Once you reach the end of the data, transcribe all of it exactly.

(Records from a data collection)
/---

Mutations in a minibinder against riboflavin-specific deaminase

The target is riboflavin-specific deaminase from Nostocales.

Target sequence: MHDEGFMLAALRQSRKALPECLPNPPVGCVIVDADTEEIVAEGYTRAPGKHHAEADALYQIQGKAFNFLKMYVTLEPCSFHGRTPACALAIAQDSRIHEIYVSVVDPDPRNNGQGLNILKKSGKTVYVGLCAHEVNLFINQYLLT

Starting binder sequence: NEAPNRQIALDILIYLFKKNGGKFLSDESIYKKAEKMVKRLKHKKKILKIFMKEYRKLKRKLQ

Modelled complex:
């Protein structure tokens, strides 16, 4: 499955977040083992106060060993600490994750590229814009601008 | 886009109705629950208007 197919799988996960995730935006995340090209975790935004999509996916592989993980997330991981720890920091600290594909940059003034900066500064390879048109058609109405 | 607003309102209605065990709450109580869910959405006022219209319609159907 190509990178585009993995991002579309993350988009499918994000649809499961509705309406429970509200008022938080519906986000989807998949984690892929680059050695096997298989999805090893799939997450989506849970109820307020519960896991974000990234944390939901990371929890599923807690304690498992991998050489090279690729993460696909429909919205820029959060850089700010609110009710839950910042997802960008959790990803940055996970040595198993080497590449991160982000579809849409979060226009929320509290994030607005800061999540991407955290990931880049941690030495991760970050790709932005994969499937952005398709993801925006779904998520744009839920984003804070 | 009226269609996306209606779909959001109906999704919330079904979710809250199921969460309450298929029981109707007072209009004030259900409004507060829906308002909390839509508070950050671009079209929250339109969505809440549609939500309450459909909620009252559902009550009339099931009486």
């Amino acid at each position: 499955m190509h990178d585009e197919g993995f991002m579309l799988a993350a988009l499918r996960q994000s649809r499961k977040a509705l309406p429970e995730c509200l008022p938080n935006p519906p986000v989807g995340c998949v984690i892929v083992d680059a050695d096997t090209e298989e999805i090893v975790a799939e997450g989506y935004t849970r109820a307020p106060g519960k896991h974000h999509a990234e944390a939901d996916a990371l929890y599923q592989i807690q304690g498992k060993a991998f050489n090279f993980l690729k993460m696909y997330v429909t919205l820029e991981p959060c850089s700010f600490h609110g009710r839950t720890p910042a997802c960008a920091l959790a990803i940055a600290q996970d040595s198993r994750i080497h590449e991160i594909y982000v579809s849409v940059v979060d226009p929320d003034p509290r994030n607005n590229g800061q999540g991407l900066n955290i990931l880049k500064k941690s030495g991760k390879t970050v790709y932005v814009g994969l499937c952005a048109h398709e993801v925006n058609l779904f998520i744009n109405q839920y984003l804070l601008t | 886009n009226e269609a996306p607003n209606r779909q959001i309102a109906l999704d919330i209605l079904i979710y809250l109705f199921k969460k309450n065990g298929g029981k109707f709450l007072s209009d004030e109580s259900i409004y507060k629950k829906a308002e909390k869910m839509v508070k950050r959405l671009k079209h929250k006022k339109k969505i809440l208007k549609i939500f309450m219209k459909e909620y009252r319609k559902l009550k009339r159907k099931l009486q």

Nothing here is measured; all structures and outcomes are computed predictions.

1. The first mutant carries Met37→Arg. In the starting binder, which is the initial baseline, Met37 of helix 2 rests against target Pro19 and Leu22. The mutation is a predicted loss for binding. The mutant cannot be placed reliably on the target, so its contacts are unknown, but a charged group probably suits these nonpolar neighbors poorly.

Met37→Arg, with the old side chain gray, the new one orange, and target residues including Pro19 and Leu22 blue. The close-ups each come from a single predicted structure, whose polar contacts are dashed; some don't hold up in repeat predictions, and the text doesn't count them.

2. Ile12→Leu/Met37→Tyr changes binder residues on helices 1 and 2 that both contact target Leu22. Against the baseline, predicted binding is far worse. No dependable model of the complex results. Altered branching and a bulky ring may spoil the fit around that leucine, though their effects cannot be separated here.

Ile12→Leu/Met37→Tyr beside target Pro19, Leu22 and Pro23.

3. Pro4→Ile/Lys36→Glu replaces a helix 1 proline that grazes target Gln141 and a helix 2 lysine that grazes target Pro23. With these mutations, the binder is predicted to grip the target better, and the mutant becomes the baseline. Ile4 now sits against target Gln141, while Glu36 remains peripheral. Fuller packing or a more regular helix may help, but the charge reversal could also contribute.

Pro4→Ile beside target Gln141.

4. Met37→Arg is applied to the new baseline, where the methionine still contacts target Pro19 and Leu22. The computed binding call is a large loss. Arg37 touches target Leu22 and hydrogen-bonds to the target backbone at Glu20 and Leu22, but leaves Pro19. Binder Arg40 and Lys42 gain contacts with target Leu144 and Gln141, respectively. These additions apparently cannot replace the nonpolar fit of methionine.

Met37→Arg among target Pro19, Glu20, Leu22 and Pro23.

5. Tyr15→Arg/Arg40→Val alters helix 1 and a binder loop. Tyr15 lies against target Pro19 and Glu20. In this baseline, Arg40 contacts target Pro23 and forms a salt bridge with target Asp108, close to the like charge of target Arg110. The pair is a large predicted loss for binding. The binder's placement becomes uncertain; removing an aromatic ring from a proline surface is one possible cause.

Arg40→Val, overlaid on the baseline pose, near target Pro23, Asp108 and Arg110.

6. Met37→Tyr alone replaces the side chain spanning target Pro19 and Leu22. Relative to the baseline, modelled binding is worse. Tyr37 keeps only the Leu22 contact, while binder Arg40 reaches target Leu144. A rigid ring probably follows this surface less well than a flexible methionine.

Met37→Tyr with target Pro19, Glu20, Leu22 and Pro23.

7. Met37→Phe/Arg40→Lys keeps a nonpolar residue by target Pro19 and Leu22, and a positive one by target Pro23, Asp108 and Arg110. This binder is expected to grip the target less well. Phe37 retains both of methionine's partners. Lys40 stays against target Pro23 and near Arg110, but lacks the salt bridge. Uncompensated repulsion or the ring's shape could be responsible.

\---

• _FINISHED EXERCISE_:
Mutations in a minibinder against riboflavin-specific deaminase

The target is riboflavin-specific deaminase from Nostocales.

Target sequence: MHDEGFMLAALRQSRKALPECLPNPPVGCVIVDADTEEIVAEGYTRAPGKHHAEADALYQIQGKAFNFLKMYVTLEPCSFHGRTPACALAIAQDSRIHEIYVSVVDPDPRNNGQGLNILKKSGKTVYVGLCAHEVNLFINQYLLT

Starting binder sequence: NEAPNRQIALDILIYLFKKNGGKFLSDESIYKKAEKMVKRLKHKKKILKIFMKEYRKLKRKLQ

Modelled complex:
């Protein structure tokens, strides 16, 4: 499955977040083992106060060993600490994750590229814009601008 | 886009109705629950208007 197919799988996960995730935006995340090209975790935004999509996916592989993980997330991981720890920091600290594909940059003034900066500064390879048109058609109405 | 607003309102209605065990709450109580869910959405006022219209319609159907 190509990178585009993995991002579309993350988009499918994000649809499961509705309406429970509200008022938080519906986000989807998949984690892929680059050695096997298989999805090893799939997450989506849970109820307020519960896991974000990234944390939901990371929890599923807690304690498992991998050489090279690729993460696909429909919205820029959060850089700010609110009710839950910042997802960008959790990803940055996970040595198993080497590449991160982000579809849409979060226009929320509290994030607005800061999540991407955290990931880049941690030495991760970050790709932005994969499937952005398709993801925006779904998520744009839920984003804070 | 009226269609996306209606779909959001109906999704919330079904979710809250199921969460309450298929029981109707007072209009004030259900409004507060829906308002909390839509508070950050671009079209929250339109969505809440549609939500309450459909909620009252559902009550009339099931009486």
């Amino acid at each position: 499955m190509h990178d585009e197919g993995f991002m579309l799988a993350a988009l499918r996960q994000s649809r499961k977040a509705l309406p429970e995730c509200l008022p938080n935006p519906p986000v989807g995340c998949v984690i892929v083992d680059a050695d096997t090209e298989e999805i090893v975790a799939e997450g989506y935004t849970r109820a307020p106060g519960k896991h974000h999509a990234e944390a939901d996916a990371l929890y599923q592989i807690q304690g498992k060993a991998f050489n090279f993980l690729k993460m696909y997330v429909t919205l820029e991981p959060c850089s700010f600490h609110g009710r839950t720890p910042a997802c960008a920091l959790a990803i940055a600290q996970d040595s198993r994750i080497h590449e991160i594909y982000v579809s849409v940059v979060d226009p929320d003034p509290r994030n607005n590229g800061q999540g991407l900066n955290i990931l880049k500064k941690s030495g991760k390879t970050v790709y932005v814009g994969l499937c952005a048109h398709e993801v925006n058609l779904f998520i744009n109405q839920y984003l804070l601008t | 886009n009226e269609a996306p607003n209606r779909q959001i309102a109906l999704d919330i209605l079904i979710y809250l109705f199921k969460k309450n065990g298929g029981k109707f709450l007072s209009d004030e109580s259900i409004y507060k629950k829906a308002e909390k869910m839509v508070k950050r959405l671009k079209h929250k006022k339109k969505i809440l208007k549609i939500f309450m219209k459909e909620y009252r319609k559902l009550k009339r159907k099931l009486q």

Nothing here is measured; all structures and outcomes are computed predictions.

1. The first mutant carries Met37→Arg. In the starting binder, which is the initial baseline, Met37 of helix 2 rests against target Pro19 and Leu22. The mutation is a predicted loss for binding. The mutant cannot be placed reliably on the target, so its contacts are unknown, but a charged group probably suits these nonpolar neighbors poorly.

Met37→Arg, with the old side chain gray, the new one orange, and target residues including Pro19 and Leu22 blue. The close-ups each come from a single predicted structure, whose polar contacts are dashed; some don't hold up in repeat predictions, and the text doesn't count them.

2. Ile12→Leu/Met37→Tyr changes binder residues on helices 1 and 2 that both contact target Leu22. Against the baseline, predicted binding is far worse. No dependable model of the complex results. Altered branching and a bulky ring may spoil the fit around that leucine, though their effects cannot be separated here.

Ile12→Leu/Met37→Tyr beside target Pro19, Leu22 and Pro23.

3. Pro4→Ile/Lys36→Glu replaces a helix 1 proline that grazes target Gln141 and a helix 2 lysine that grazes target Pro23. With these mutations, the binder is predicted to grip the target better, and the mutant becomes the baseline. Ile4 now sits against target Gln141, while Glu36 remains peripheral. Fuller packing or a more regular helix may help, but the charge reversal could also contribute.

Pro4→Ile beside target Gln141.

4. Met37→Arg is applied to the new baseline, where the methionine still contacts target Pro19 and Leu22. The computed binding call is a large loss. Arg37 touches target Leu22 and hydrogen-bonds to the target backbone at Glu20 and Leu22, but leaves Pro19. Binder Arg40 and Lys42 gain contacts with target Leu144 and Gln141, respectively. These additions apparently cannot replace the nonpolar fit of methionine.

Met37→Arg among target Pro19, Glu20, Leu22 and Pro23.

5. Tyr15→Arg/Arg40→Val alters helix 1 and a binder loop. Tyr15 lies against target Pro19 and Glu20. In this baseline, Arg40 contacts target Pro23 and forms a salt bridge with target Asp108, close to the like charge of target Arg110. The pair is a large predicted loss for binding. The binder's placement becomes uncertain; removing an aromatic ring from a proline surface is one possible cause.

Arg40→Val, overlaid on the baseline pose, near target Pro23, Asp108 and Arg110.

6. Met37→Tyr alone replaces the side chain spanning target Pro19 and Leu22. Relative to the baseline, modelled binding is worse. Tyr37 keeps only the Leu22 contact, while binder Arg40 reaches target Leu144. A rigid ring probably follows this surface less well than a flexible methionine.

Met37→Tyr with target Pro19, Glu20, Leu22 and Pro23.

7. Met37→Phe/Arg40→Lys keeps a nonpolar residue by target Pro19 and Leu22, and a positive one by target Pro23, Asp108 and Arg110. This binder is expected to grip the target less well. Phe37 retains both of methionine's partners. Lys40 stays against target Pro23 and near Arg110, but lacks the salt bridge. Uncompensated repulsion or the ring's shape could be responsible.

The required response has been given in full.